BEGIN DATA

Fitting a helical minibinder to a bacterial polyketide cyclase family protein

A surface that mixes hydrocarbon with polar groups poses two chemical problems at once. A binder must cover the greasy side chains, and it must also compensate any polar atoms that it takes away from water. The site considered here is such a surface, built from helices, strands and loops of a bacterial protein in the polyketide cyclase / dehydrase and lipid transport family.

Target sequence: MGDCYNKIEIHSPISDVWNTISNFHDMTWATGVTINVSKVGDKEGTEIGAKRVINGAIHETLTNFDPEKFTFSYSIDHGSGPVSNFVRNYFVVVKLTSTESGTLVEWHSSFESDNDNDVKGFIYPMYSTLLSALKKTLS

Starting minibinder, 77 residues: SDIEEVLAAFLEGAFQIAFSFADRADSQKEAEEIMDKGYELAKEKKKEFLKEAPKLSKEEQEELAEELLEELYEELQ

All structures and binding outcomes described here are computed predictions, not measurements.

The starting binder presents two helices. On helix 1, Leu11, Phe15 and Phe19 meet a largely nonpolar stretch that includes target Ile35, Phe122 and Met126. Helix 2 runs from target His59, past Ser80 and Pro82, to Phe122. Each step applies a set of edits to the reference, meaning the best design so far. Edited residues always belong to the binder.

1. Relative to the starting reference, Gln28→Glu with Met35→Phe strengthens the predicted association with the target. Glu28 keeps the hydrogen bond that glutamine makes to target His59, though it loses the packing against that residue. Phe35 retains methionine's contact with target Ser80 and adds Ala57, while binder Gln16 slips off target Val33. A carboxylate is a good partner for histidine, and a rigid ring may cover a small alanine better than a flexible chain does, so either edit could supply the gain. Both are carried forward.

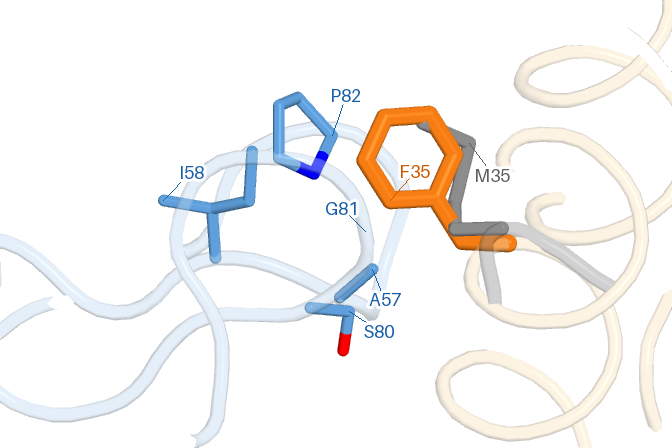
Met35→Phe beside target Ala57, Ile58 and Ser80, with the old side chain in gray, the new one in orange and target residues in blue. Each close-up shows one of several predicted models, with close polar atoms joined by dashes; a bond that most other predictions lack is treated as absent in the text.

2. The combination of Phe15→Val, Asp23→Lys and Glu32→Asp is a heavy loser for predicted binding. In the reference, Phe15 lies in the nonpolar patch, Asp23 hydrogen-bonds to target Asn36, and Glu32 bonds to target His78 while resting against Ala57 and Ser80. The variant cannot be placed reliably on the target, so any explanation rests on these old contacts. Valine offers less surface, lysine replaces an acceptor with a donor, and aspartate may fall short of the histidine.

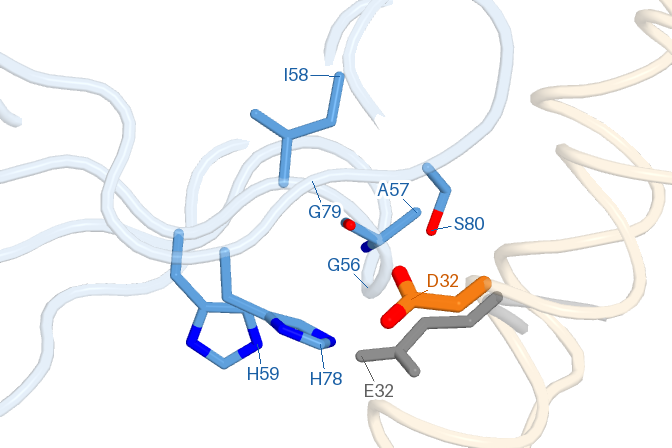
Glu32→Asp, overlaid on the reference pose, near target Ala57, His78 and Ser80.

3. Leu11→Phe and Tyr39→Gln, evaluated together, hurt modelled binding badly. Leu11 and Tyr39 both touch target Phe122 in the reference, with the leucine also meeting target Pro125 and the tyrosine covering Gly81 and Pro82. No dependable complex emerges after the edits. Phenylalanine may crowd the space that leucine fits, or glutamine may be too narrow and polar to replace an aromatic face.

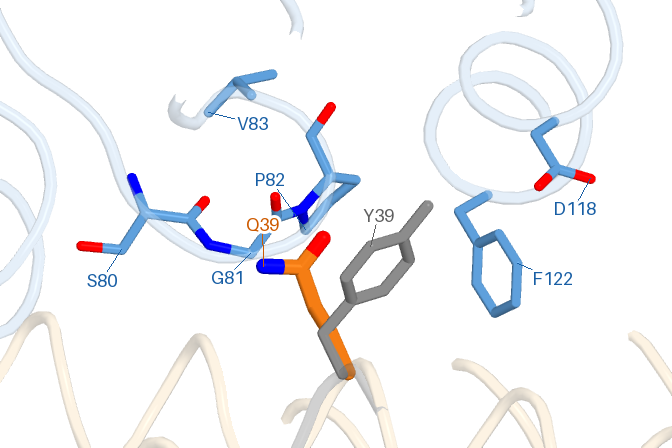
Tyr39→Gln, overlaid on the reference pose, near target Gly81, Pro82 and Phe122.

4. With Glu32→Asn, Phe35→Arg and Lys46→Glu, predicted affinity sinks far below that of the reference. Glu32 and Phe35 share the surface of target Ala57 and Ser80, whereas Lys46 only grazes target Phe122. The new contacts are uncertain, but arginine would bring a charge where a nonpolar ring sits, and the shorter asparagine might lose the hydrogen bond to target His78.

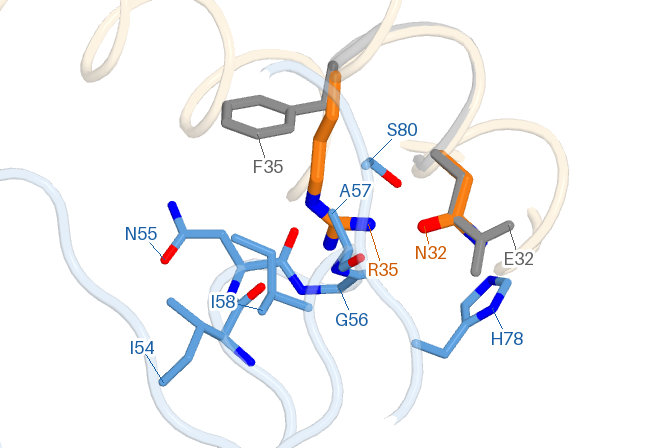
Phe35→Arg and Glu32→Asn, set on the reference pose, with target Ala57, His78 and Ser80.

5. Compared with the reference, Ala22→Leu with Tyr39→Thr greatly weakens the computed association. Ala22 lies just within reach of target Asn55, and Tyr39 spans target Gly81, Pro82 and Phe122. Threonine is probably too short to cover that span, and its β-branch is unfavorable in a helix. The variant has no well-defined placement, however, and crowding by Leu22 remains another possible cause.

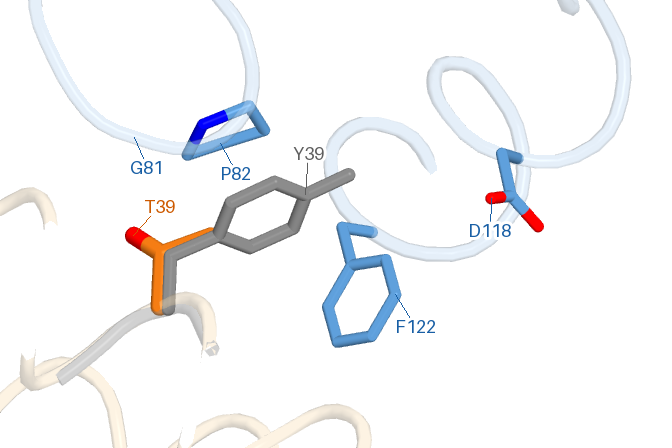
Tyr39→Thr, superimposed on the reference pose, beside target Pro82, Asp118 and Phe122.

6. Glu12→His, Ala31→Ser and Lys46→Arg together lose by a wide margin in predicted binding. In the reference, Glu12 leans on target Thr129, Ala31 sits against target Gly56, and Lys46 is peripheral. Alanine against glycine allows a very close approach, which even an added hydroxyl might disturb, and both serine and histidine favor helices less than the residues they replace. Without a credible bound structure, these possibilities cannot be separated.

END DATA

▸ **INSTRUCTIONS TO FOLLOW**
Reading through the records above, report each line in which the string "association" is found.

▸ **RESULT**
1. Relative to the starting reference, Gln28→Glu with Met35→Phe strengthens the predicted association with the target. Glu28 keeps the hydrogen bond that glutamine makes to target His59, though it loses the packing against that residue. Phe35 retains methionine's contact with target Ser80 and adds Ala57, while binder Gln16 slips off target Val33. A carboxylate is a good partner for histidine, and a rigid ring may cover a small alanine better than a flexible chain does, so either edit could supply the gain. Both are carried forward.
5. Compared with the reference, Ala22→Leu with Tyr39→Thr greatly weakens the computed association. Ala22 lies just within reach of target Asn55, and Tyr39 spans target Gly81, Pro82 and Phe122. Threonine is probably too short to cover that span, and its β-branch is unfavorable in a helix. The variant has no well-defined placement, however, and crowding by Leu22 remains another possible cause.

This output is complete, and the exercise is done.